Writing Scams & Those Who Enable Them

Remember that pair of posts I did on June 1 here and June 2 here on how to spot a literary scam?

I just got an email from a writer thanking me. Here's part of his email:

Dear Maya, The Manhattan firm, Mark Sullivan Assoc. has an advertisement for new writer's in the Writer's Digest, August, 2007 issue, pg. 93, for which I pulled up his firm on the Internet only to find many red flags, your site was the most informing, thank you.

I'm posting this for two reasons: (1) We can't remind writers often enough to beware of scams, and (2) I have a deep disdain for Writer's Digest's advertising policies.

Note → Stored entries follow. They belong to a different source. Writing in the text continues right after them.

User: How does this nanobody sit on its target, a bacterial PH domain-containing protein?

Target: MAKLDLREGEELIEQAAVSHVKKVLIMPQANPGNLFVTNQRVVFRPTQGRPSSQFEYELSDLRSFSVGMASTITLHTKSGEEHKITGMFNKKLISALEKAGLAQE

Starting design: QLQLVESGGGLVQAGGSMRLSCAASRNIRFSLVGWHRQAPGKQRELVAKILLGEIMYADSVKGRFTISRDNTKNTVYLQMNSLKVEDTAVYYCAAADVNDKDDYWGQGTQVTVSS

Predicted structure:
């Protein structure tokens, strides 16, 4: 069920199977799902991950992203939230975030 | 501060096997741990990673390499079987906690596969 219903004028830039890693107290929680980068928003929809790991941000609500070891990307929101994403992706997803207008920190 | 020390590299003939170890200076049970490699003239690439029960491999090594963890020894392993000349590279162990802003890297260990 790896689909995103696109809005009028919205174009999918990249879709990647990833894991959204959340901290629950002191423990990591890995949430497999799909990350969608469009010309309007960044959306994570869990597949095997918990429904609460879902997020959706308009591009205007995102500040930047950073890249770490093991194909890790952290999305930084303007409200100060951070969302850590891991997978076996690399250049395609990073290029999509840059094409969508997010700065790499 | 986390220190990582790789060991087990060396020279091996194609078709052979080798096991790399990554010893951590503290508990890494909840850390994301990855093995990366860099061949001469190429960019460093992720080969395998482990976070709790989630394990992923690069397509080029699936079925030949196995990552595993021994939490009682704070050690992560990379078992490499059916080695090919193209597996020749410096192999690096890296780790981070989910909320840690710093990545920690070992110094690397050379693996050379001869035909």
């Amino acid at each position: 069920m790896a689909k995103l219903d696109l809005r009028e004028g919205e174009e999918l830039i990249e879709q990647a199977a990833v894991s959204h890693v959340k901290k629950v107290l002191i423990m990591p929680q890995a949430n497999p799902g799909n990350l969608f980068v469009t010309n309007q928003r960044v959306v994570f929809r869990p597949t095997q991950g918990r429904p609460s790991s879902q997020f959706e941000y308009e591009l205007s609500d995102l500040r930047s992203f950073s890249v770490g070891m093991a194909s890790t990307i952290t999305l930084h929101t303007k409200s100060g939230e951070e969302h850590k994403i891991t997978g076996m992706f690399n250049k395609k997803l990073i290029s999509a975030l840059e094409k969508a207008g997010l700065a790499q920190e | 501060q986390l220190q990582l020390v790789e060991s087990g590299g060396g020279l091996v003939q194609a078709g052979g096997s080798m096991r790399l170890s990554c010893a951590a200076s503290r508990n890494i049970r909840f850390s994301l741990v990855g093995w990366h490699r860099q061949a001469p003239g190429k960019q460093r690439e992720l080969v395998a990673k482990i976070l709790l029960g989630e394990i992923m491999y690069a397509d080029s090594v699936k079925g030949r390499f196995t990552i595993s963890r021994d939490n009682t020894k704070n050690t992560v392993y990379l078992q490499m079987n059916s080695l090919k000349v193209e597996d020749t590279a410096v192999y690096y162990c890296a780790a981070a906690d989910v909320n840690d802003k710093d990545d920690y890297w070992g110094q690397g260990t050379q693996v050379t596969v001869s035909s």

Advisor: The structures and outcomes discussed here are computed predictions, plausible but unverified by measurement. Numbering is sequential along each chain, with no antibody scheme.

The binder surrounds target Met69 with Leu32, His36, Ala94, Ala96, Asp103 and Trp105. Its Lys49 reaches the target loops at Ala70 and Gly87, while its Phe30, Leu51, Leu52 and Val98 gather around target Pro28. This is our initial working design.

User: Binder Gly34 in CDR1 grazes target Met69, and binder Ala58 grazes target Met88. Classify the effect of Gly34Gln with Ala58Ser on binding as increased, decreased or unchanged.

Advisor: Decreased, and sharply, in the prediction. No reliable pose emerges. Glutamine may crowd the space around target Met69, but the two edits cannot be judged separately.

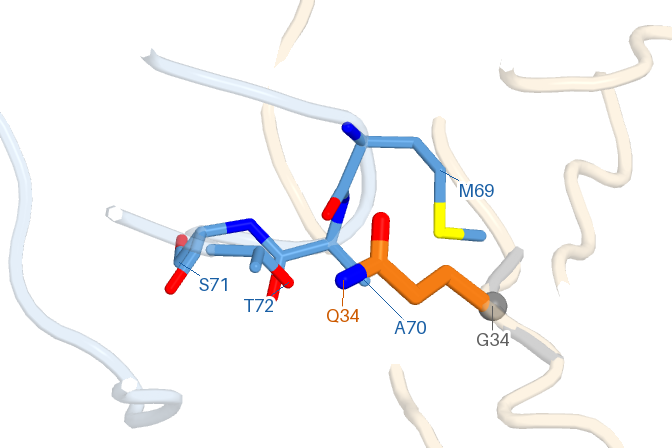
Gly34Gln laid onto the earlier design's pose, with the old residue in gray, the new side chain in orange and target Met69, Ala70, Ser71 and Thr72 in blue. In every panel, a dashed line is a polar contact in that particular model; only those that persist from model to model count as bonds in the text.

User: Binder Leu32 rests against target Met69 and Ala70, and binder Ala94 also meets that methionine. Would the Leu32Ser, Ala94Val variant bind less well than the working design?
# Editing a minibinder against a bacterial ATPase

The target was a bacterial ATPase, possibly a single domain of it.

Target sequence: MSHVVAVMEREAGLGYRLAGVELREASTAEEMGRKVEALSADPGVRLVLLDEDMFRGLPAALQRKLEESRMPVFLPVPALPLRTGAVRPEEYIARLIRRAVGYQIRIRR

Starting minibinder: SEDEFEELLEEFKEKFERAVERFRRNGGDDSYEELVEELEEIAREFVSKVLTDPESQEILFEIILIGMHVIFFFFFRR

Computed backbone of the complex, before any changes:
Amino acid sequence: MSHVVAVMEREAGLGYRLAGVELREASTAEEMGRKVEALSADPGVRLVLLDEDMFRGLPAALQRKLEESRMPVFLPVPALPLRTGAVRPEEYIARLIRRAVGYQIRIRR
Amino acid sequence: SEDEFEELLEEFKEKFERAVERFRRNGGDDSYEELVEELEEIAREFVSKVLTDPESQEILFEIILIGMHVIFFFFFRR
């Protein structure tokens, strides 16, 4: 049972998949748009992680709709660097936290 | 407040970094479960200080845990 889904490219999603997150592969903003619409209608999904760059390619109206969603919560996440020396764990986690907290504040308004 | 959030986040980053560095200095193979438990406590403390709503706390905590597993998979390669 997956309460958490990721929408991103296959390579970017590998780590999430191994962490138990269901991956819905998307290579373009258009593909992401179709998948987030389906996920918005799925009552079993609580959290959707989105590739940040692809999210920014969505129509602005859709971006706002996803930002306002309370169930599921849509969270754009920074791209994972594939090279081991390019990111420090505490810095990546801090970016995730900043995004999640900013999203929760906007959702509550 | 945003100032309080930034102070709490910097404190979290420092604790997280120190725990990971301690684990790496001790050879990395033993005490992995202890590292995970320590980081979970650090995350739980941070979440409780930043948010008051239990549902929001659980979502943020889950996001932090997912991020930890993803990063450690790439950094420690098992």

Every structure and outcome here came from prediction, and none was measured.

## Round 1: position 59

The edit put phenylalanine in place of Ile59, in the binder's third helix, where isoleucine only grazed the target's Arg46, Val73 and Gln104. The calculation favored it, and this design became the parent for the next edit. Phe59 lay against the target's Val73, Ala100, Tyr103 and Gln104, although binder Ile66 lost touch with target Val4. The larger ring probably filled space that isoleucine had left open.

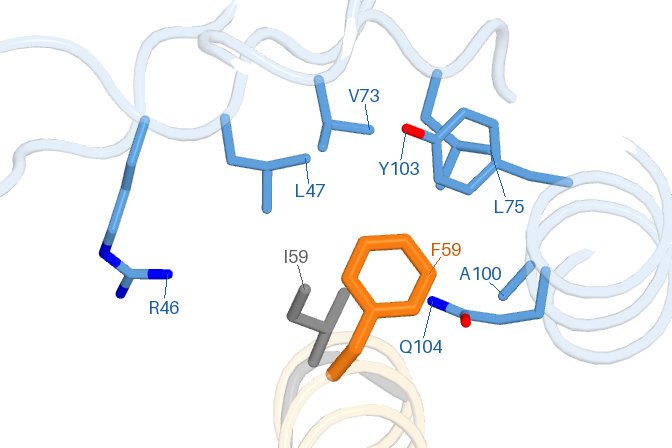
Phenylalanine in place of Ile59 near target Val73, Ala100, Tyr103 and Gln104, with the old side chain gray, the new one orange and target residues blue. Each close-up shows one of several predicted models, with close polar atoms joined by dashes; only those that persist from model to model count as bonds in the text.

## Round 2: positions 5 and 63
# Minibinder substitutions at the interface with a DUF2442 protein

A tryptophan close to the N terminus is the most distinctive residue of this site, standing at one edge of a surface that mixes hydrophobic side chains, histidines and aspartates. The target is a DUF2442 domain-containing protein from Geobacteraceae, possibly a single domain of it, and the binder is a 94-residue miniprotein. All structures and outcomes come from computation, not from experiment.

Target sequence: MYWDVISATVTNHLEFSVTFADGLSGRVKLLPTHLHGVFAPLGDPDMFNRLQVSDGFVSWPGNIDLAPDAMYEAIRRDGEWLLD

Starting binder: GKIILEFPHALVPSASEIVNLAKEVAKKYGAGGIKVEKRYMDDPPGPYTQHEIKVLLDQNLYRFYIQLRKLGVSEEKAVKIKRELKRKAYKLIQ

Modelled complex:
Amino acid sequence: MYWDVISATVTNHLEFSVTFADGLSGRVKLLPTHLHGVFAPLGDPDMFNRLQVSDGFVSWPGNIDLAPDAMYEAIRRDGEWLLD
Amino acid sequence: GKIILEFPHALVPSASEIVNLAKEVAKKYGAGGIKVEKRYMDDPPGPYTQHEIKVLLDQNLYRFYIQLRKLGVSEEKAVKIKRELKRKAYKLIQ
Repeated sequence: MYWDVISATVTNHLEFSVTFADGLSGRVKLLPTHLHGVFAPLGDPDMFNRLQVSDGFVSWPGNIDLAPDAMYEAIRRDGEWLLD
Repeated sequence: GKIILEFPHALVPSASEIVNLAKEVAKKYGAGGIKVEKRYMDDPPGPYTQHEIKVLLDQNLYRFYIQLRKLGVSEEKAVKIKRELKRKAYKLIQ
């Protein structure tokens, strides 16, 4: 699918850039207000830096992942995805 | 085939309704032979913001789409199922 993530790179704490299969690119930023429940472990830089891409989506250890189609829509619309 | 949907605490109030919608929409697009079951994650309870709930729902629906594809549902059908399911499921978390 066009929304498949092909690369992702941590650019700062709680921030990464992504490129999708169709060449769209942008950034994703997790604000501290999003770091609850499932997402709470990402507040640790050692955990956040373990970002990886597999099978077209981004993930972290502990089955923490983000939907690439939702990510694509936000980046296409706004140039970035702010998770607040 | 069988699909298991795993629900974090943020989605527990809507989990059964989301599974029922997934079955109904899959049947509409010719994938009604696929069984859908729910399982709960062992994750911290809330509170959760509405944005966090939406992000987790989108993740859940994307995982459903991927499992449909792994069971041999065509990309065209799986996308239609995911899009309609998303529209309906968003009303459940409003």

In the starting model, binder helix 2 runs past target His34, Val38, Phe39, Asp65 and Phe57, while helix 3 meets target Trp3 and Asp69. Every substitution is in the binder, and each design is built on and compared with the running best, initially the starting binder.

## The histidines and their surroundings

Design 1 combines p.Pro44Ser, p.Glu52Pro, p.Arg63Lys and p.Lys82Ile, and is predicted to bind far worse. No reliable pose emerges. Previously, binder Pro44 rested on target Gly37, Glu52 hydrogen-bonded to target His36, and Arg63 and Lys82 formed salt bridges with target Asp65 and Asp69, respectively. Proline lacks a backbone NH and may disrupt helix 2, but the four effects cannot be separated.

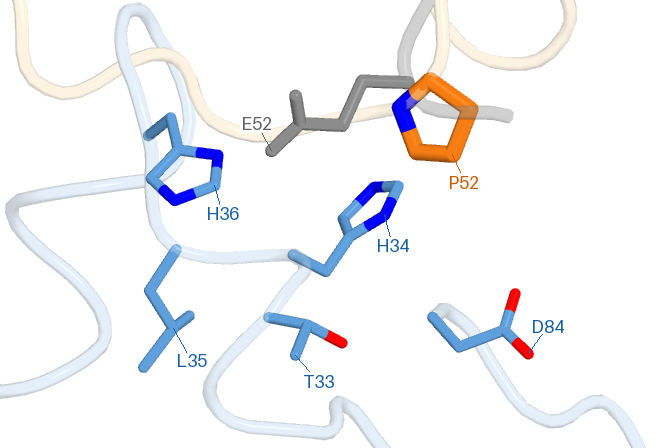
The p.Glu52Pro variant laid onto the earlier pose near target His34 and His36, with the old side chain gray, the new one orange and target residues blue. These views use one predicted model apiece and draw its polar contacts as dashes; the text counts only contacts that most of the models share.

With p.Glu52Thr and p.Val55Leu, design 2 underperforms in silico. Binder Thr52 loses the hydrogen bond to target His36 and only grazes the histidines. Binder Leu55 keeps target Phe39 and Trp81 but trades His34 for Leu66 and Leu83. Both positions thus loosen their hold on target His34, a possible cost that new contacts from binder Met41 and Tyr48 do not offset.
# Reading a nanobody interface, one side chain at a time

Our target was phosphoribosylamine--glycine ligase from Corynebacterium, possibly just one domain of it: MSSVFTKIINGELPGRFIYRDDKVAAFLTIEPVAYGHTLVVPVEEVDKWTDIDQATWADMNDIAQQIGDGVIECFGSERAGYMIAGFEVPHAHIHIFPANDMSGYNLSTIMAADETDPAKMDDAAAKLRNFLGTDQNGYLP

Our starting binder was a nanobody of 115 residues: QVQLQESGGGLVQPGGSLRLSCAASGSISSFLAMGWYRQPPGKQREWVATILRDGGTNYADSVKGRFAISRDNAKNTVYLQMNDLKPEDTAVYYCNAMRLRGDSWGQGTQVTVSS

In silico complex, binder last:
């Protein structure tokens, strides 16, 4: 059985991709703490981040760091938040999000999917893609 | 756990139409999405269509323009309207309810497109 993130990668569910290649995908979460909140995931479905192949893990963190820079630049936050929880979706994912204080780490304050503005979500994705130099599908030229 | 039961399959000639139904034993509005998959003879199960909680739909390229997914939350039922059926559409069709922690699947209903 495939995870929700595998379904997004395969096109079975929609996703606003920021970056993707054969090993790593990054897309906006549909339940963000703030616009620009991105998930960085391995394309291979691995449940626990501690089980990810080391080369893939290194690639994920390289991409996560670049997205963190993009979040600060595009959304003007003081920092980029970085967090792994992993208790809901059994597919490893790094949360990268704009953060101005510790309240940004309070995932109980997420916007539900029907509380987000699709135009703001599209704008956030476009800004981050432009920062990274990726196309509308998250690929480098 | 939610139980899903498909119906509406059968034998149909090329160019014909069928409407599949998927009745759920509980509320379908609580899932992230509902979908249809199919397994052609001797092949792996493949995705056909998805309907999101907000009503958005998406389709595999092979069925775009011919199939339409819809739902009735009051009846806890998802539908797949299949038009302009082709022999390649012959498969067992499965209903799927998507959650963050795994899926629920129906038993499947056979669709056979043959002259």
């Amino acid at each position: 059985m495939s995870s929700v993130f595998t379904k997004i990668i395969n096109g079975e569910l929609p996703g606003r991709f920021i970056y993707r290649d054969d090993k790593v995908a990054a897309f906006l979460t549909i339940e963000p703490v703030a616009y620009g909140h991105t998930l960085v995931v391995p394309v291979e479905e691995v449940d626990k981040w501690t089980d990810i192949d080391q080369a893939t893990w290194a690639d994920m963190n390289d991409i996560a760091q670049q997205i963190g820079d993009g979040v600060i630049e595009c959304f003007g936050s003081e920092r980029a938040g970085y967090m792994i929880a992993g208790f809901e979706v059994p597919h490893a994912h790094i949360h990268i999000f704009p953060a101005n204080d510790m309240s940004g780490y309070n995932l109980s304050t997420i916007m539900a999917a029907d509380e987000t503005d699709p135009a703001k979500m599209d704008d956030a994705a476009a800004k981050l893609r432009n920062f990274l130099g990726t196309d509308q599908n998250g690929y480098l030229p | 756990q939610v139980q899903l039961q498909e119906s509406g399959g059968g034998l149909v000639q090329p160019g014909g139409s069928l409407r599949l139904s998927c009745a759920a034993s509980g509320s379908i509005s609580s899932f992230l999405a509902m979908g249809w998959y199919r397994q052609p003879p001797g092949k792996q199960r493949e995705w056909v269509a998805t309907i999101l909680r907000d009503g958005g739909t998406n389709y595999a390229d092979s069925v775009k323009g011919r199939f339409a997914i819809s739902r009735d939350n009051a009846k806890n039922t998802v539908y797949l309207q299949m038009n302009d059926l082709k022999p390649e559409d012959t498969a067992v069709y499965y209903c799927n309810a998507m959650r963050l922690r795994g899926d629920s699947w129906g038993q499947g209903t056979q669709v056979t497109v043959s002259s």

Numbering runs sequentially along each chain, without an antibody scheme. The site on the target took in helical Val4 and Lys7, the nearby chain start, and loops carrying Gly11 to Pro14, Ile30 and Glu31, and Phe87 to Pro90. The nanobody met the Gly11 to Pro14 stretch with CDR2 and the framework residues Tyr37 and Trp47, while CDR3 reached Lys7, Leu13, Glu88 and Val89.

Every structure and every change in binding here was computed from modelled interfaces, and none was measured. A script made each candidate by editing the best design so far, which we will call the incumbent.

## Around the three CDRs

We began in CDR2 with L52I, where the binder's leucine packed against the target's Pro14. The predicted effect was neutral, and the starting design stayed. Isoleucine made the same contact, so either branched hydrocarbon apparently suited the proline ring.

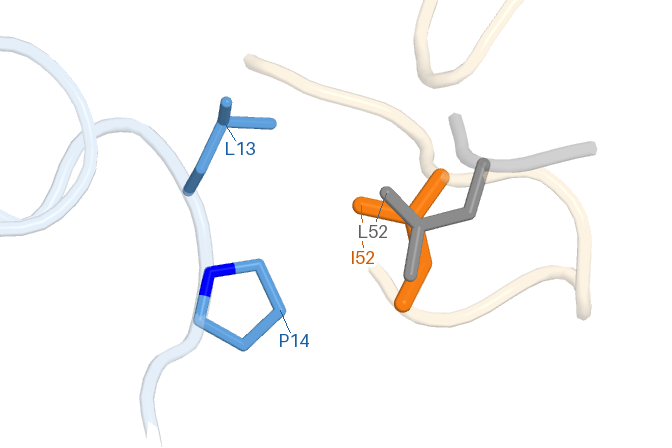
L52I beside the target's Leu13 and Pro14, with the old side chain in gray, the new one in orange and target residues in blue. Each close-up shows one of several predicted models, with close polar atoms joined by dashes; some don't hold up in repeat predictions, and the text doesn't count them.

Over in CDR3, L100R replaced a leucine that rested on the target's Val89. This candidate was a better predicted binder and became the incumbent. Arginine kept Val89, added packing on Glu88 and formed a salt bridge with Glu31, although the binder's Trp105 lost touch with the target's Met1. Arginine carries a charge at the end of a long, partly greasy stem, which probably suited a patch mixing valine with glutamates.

EVERYONE in the industry recognizes the twenty worst literary agencies. That P&E list has been floating around for more than a year. Yet here is a publication that purports to "help" writers taking advertising from questionable "agencies."

I stopped my subscription to Writers Digest long ago. If more writers would do so and send them a letter telling why they're cancelling the subscription, MAYBE Writer's Digest would behave more responsibly in their advertising practices.

I'm not saying they have to vet every advertiser. I'm saying that, IF YOU'RE GOING TO CLAIM TO BE A RESOURCE FOR BEGINNING WRITERS, at a minimum you should refuse to accept ads from those entities whose questionable practices are well known to everyone else in the industry.

Writer's Digest, the ball's in your court.